* _Work instructions_:
Extract the lines beginning at the one that holds "A: It is predicted" and ending at the final line of the material below, keeping them exact and leaving out all pictures.
%%
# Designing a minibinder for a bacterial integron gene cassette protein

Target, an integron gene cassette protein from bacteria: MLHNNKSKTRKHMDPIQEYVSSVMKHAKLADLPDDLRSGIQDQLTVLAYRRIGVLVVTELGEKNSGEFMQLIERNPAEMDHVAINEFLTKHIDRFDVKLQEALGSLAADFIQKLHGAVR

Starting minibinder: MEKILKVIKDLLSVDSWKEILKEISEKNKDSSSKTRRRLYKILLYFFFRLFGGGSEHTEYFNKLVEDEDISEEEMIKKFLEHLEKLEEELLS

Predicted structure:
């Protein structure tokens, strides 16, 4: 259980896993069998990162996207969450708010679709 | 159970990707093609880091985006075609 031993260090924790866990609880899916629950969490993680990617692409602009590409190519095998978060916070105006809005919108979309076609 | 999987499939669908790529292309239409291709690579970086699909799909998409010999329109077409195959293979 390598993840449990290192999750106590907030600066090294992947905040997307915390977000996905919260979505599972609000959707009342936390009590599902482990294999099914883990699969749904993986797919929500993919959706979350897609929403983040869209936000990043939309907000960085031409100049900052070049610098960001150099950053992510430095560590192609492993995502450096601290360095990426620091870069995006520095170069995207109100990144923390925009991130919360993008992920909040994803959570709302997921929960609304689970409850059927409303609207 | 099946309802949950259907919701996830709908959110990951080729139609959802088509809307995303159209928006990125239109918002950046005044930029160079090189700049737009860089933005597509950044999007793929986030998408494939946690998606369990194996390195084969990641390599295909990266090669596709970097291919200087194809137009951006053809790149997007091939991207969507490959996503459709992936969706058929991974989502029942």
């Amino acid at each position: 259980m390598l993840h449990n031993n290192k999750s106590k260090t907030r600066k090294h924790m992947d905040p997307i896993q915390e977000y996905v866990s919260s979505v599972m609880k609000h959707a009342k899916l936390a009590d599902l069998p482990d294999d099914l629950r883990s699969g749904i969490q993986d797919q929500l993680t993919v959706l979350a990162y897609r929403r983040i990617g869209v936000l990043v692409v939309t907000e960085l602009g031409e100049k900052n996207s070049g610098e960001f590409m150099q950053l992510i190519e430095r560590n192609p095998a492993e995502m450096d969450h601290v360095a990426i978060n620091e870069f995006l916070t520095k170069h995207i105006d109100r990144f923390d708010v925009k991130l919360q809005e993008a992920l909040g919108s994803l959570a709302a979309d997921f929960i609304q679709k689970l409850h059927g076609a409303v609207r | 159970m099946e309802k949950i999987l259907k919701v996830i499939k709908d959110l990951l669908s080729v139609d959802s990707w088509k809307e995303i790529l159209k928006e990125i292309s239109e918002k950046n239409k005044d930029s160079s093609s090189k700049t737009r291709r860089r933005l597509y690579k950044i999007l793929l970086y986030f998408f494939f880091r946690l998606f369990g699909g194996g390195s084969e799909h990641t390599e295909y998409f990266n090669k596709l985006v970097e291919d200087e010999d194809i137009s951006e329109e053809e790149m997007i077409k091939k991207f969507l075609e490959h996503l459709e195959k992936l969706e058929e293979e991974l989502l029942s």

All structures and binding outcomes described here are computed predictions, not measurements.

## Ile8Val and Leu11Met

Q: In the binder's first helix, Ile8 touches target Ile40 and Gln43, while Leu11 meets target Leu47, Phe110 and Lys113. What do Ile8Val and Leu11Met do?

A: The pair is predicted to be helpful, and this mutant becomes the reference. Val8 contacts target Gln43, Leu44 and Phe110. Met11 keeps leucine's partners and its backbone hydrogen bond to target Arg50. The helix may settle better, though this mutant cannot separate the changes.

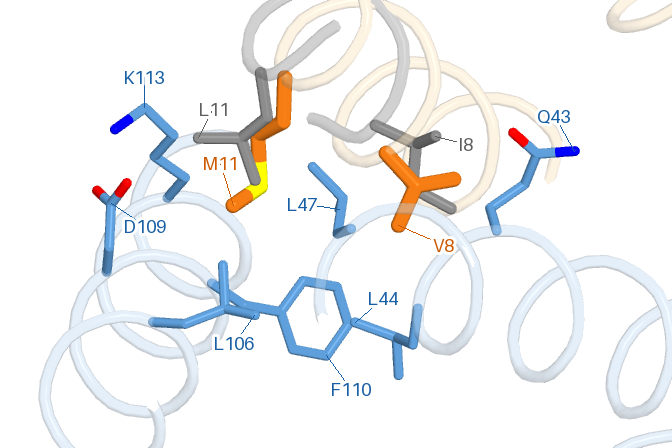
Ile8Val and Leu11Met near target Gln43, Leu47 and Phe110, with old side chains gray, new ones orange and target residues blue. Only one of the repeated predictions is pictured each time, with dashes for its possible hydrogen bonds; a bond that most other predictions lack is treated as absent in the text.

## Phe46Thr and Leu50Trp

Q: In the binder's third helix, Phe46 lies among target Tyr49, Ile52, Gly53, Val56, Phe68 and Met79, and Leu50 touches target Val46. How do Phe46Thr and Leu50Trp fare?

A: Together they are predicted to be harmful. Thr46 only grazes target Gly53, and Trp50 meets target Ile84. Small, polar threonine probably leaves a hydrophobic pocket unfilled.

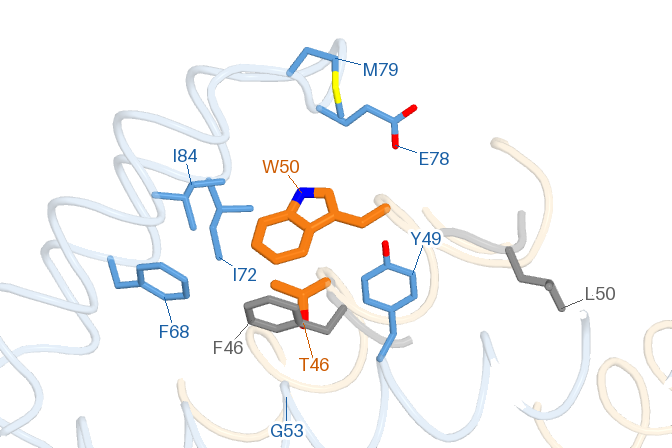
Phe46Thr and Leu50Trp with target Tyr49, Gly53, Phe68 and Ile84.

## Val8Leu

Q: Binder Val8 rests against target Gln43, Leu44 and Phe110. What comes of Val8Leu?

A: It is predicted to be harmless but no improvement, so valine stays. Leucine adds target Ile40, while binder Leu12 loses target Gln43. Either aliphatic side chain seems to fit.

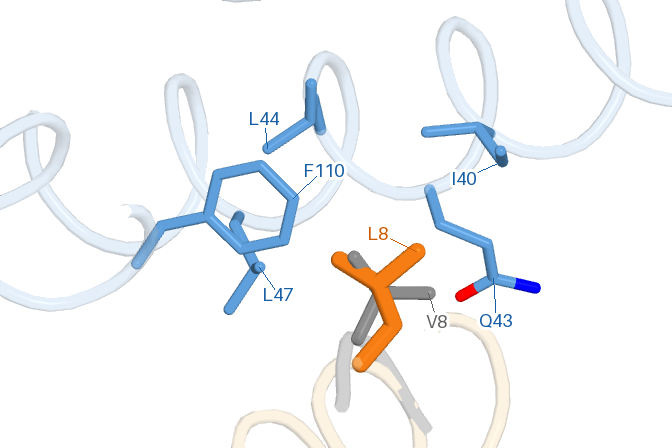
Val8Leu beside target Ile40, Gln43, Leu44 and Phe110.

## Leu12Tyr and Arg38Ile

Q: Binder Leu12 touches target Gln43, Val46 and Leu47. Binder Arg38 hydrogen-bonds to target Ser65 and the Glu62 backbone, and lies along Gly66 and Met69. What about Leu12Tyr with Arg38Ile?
%%
* _Exercise solution_:
A: It is predicted to be harmless but no improvement, so valine stays. Leucine adds target Ile40, while binder Leu12 loses target Gln43. Either aliphatic side chain seems to fit.

Val8Leu beside target Ile40, Gln43, Leu44 and Phe110.

## Leu12Tyr and Arg38Ile

Q: Binder Leu12 touches target Gln43, Val46 and Leu47. Binder Arg38 hydrogen-bonds to target Ser65 and the Glu62 backbone, and lies along Gly66 and Met69. What about Leu12Tyr with Arg38Ile?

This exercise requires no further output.